What am I doing wrong when I try to deduce the Laplace transform formula?

Question

The Laplace transform of a function $f(t)$ is the projection of $f(t)$ vector (indexed with $t$) onto the linearly independent set of vectors $e^{st}$. The projection of a vector $\vec{v}$ onto another vector $\vec{w}$ is$$\vec{v}_{\vec{w}} = {{\vec{v} \cdot \vec{w}}\over{\vec{w} \cdot \vec{w}}}.$$Therefore,$$f(t)_{e^{st}} = {{f(t) \cdot e^{st}}\over{e^{st} \cdot e^{st}}} = \lim_{dt \to \infty} {{\sum_{k = 0}^\infty f(dt \cdot k) \cdot e^{e \cdot dt \cdot k}}\over{\sum_{k = 0}^\infty e^{2s \cdot dt \cdot k}}} = {{\int_0^\infty f(t) \cdot e^{st} \cdot dt}\over{\int_0^\infty e^{2st}\cdot dt}},\tag*{$(1)$}$$and this should be equal to$$\int_0^\infty f(t) \cdot e^{-st} \cdot dt.\tag*{$(2)$}$$If I am right up to this point, how can I prove that $(1)$ equals $(2)$? And if I did make a mistake somewhere, where?

Answer 1

Actually, your heart is in the right place; you just have the wrong inner product in mind.
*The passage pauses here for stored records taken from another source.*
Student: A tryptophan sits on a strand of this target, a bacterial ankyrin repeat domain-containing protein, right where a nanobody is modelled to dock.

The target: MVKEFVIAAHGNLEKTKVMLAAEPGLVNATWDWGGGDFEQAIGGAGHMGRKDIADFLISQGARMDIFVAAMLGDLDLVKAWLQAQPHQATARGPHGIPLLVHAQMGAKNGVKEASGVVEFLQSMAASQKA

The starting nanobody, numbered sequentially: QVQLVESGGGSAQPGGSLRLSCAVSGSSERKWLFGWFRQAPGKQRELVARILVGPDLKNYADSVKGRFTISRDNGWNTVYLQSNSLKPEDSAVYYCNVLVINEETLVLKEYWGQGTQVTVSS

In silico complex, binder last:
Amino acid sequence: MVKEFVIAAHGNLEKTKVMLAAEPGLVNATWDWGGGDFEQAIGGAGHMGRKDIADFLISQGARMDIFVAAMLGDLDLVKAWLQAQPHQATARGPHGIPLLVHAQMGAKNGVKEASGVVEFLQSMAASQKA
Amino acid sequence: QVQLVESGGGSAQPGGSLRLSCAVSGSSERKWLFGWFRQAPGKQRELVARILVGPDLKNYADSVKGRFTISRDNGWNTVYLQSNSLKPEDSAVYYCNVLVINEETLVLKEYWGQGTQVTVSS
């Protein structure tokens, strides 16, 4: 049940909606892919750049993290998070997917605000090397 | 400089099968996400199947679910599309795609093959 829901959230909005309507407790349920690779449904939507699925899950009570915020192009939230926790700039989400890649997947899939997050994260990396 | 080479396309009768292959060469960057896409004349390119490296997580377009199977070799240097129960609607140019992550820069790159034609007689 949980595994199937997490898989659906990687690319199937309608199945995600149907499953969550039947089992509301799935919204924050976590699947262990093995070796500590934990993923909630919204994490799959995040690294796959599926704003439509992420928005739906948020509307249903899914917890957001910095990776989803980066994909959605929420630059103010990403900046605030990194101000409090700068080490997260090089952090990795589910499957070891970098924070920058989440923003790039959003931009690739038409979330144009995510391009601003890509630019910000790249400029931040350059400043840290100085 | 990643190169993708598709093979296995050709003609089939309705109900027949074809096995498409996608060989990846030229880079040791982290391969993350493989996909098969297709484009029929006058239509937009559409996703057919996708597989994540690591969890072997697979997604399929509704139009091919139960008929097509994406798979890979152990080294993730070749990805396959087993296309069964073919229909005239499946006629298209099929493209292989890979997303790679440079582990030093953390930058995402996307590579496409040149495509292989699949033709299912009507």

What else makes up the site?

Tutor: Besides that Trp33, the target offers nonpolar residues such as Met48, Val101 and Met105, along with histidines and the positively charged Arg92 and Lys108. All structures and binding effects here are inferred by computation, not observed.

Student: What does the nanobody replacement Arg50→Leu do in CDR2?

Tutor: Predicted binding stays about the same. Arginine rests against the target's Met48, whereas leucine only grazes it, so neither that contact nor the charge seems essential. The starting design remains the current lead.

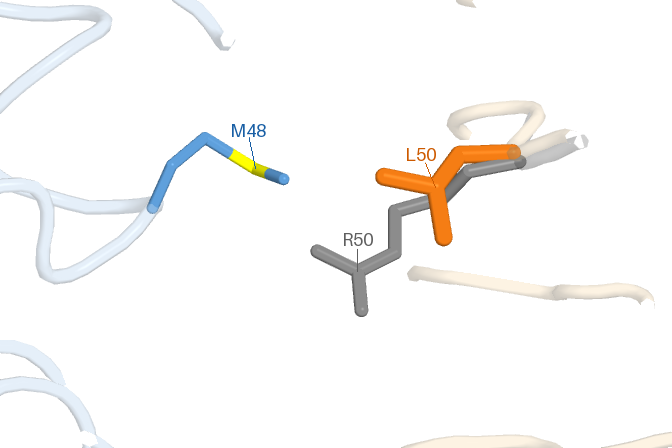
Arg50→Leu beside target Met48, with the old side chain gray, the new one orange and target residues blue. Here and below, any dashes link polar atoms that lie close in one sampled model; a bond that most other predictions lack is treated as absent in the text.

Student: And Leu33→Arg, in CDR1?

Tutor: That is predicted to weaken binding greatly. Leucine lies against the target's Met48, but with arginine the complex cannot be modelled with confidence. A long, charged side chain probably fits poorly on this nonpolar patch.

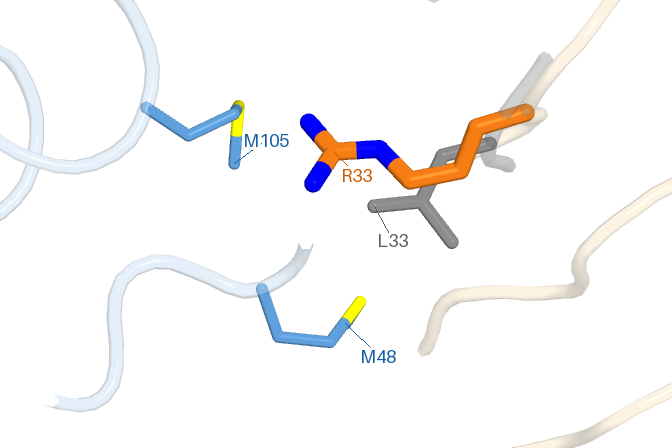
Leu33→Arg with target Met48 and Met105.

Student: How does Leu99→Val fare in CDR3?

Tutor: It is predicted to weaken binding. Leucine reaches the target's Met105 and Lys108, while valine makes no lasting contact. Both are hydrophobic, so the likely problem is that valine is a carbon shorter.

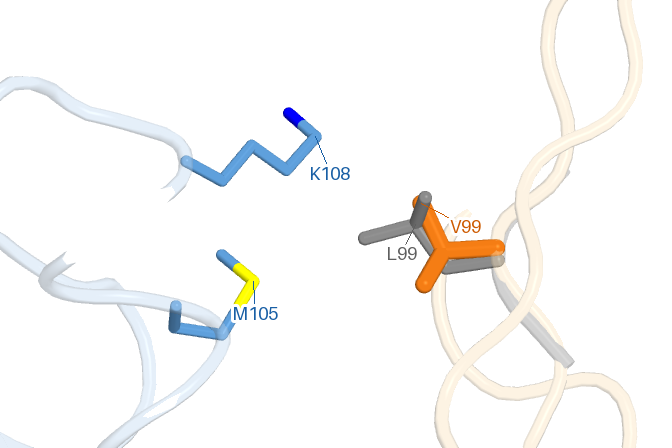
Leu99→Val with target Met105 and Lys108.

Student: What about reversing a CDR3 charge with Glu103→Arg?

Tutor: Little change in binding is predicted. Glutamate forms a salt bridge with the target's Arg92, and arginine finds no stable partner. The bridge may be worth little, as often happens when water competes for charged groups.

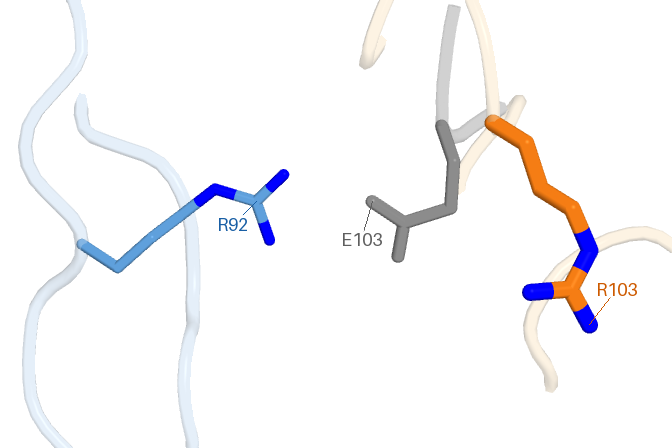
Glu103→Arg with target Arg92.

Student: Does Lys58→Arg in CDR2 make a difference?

Instead of taking the inner product of $f$ and $g$ to be$$\int_0^\infty f(t)g(t)\,dt,$$you should take it to be the average value of $f(t)g(-t)$, in an appropriate sense; this will be proportional to$$\int_{-\infty}^\infty f(t)g(-t)\,dt,$$and thus you can use this in the numerator instead of the inner product itself, as though everything were just uniformly rescaled.
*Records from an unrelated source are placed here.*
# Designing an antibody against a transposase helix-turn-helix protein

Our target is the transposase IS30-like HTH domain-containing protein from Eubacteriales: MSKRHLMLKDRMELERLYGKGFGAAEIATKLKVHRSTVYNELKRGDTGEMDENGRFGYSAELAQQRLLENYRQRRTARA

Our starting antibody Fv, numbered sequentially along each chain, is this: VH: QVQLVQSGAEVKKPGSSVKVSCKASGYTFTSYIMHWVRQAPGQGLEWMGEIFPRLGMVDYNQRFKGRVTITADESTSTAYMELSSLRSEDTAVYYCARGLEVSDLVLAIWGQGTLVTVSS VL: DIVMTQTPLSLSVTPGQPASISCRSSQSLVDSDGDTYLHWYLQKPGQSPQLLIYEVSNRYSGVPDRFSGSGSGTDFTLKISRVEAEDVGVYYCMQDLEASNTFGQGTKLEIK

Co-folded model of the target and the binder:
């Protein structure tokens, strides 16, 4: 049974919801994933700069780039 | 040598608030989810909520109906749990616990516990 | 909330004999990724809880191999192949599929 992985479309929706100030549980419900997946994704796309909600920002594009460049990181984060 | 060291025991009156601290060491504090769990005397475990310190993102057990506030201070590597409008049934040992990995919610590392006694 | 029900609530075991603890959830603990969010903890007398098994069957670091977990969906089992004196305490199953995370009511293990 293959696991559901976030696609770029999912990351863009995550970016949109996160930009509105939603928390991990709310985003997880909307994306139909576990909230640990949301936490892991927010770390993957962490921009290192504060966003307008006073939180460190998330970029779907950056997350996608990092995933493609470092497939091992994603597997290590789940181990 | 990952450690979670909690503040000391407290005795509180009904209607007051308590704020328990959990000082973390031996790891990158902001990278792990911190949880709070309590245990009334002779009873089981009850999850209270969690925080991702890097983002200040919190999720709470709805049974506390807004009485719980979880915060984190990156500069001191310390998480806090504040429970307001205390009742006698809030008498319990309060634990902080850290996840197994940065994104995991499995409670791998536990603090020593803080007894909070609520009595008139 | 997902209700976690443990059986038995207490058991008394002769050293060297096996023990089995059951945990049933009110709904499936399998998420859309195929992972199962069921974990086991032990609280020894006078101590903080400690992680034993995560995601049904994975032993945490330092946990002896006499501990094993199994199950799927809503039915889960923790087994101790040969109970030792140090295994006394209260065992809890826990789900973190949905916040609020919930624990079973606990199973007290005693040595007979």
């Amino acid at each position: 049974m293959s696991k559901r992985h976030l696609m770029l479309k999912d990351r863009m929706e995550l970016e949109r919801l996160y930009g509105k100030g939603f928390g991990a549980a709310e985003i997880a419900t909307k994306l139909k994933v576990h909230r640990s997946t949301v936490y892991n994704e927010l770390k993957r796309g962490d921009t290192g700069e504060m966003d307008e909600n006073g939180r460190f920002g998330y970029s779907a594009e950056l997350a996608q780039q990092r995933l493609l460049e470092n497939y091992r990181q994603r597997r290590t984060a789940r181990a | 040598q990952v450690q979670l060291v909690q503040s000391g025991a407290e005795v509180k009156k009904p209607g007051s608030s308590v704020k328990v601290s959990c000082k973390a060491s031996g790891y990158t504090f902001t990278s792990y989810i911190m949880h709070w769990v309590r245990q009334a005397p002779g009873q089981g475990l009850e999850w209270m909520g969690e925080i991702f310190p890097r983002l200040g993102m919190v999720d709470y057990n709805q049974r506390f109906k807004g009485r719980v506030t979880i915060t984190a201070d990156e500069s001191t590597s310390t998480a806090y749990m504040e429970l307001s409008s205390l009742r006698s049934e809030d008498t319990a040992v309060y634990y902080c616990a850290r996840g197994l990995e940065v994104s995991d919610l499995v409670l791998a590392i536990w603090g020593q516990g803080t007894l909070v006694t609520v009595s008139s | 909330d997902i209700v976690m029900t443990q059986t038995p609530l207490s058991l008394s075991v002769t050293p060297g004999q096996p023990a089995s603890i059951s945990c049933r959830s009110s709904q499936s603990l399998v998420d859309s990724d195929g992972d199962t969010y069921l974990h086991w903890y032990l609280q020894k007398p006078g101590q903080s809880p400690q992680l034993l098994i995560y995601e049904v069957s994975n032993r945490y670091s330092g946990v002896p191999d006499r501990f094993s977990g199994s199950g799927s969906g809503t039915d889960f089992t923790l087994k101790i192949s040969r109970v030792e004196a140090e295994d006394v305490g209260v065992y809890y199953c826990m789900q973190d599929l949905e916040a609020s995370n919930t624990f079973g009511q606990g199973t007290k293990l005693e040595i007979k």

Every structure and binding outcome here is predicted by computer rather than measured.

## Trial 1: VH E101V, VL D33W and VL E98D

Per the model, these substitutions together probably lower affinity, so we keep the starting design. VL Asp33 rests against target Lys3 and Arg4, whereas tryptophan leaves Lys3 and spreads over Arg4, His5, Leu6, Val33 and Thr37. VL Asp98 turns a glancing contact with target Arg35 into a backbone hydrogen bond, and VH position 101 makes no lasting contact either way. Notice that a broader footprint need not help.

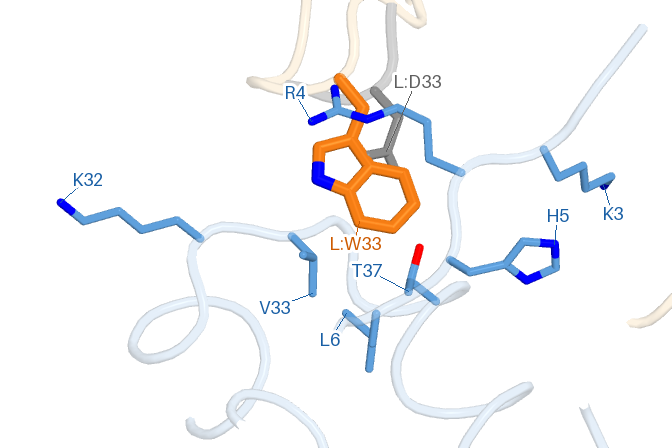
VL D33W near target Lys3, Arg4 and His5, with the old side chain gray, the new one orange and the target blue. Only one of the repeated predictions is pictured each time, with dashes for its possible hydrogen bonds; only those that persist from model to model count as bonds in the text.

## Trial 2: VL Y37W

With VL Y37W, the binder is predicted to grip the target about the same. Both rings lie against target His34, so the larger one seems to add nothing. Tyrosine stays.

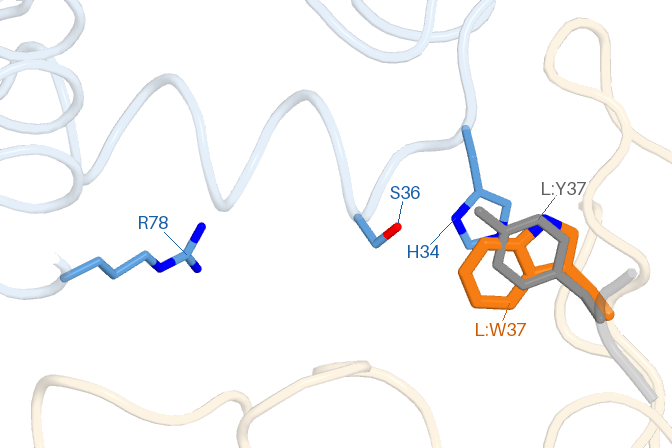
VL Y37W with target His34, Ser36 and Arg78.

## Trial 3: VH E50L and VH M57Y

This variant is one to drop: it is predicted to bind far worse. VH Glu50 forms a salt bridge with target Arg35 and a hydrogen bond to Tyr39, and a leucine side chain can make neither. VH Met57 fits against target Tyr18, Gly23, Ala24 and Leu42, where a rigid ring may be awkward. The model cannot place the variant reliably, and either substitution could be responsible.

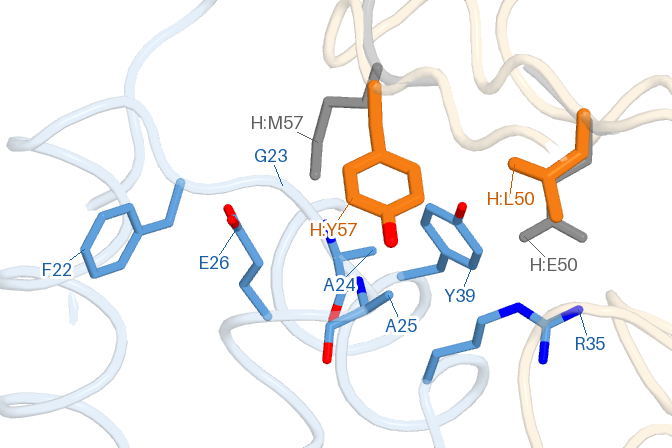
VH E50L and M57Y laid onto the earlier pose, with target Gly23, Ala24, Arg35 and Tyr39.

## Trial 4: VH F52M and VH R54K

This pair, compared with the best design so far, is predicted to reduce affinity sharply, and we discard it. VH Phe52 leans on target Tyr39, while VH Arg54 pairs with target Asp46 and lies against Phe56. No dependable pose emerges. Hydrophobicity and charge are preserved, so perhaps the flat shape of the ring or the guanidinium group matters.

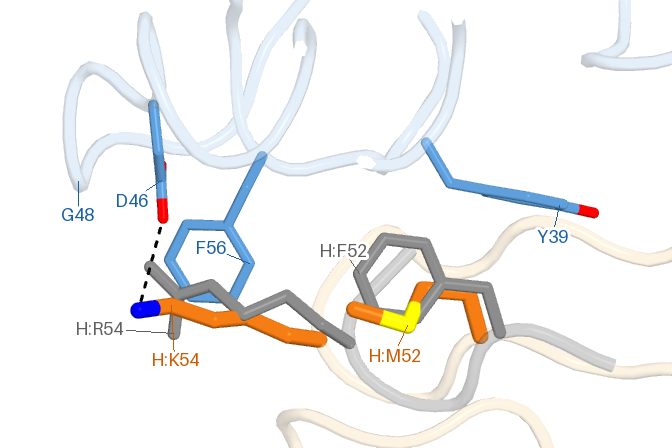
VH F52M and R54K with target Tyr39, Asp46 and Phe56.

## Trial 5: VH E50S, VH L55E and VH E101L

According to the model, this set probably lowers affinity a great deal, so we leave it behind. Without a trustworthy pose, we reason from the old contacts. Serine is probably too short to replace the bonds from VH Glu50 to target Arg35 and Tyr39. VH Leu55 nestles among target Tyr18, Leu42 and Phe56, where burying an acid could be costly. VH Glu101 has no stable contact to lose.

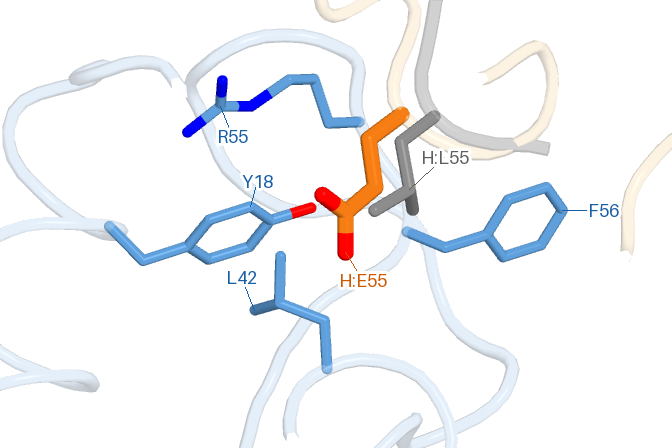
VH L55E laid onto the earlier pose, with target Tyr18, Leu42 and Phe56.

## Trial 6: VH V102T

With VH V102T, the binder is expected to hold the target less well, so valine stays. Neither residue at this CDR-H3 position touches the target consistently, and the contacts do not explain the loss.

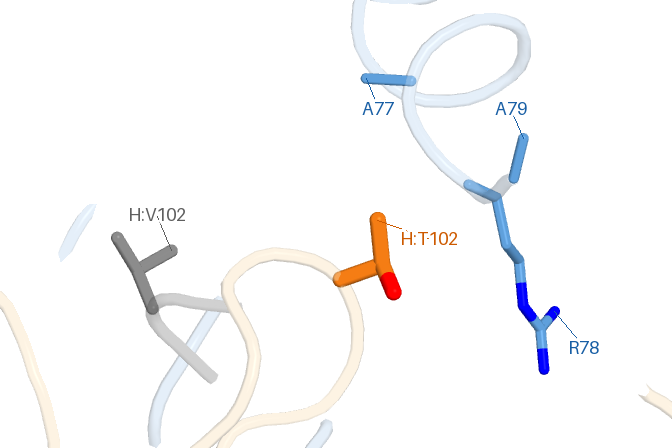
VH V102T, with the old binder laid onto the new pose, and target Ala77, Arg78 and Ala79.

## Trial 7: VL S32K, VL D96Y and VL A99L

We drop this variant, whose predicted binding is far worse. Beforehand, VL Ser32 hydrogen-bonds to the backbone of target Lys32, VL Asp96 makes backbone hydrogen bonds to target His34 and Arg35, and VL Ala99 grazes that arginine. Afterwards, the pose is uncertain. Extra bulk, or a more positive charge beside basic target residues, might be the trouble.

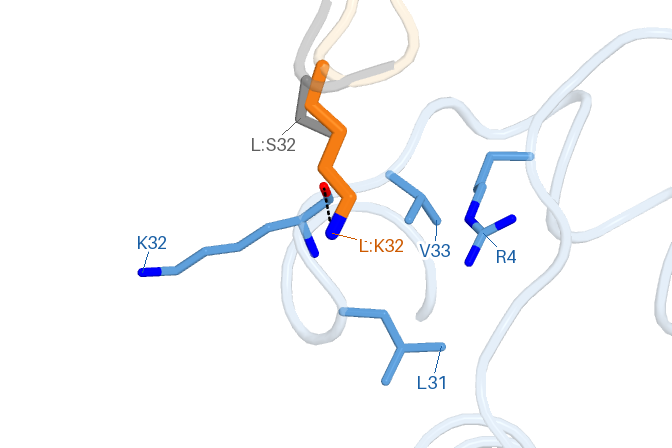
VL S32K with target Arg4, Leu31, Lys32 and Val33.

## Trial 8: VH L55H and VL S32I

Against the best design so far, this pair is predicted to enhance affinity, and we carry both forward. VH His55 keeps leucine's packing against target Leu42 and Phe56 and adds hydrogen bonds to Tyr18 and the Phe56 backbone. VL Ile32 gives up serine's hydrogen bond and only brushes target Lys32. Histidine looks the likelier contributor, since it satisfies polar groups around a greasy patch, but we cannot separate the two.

You should think of the restriction to positive values as part of the definition of $f$, but not part of the basis vectors $t \mapsto e^{st}$ or part of the definition of the relevant inner product.

It will be obvious that these vectors are of unit magnitude on this definition. However, asserting their orthogonality may make you uncomfortable, as the relevant integrals will not be convergent in the ordinary sense. But there are natural senses in which the average value of $t \mapsto e^{(s_1 - s_2)t}$ should be considered zero whenever $s_1 - s_2$ is nonzero; for one thing, this average value should obviously be unchanged when shifting $t$, and thus when multiplying $e^{s_1 - s_2}$, which only zero would be. If that is unsatisfactory for you, you might instead interpret our averages as taken along the imaginary axis rather than the real one; this amounts to just rotating into the Fourier transform.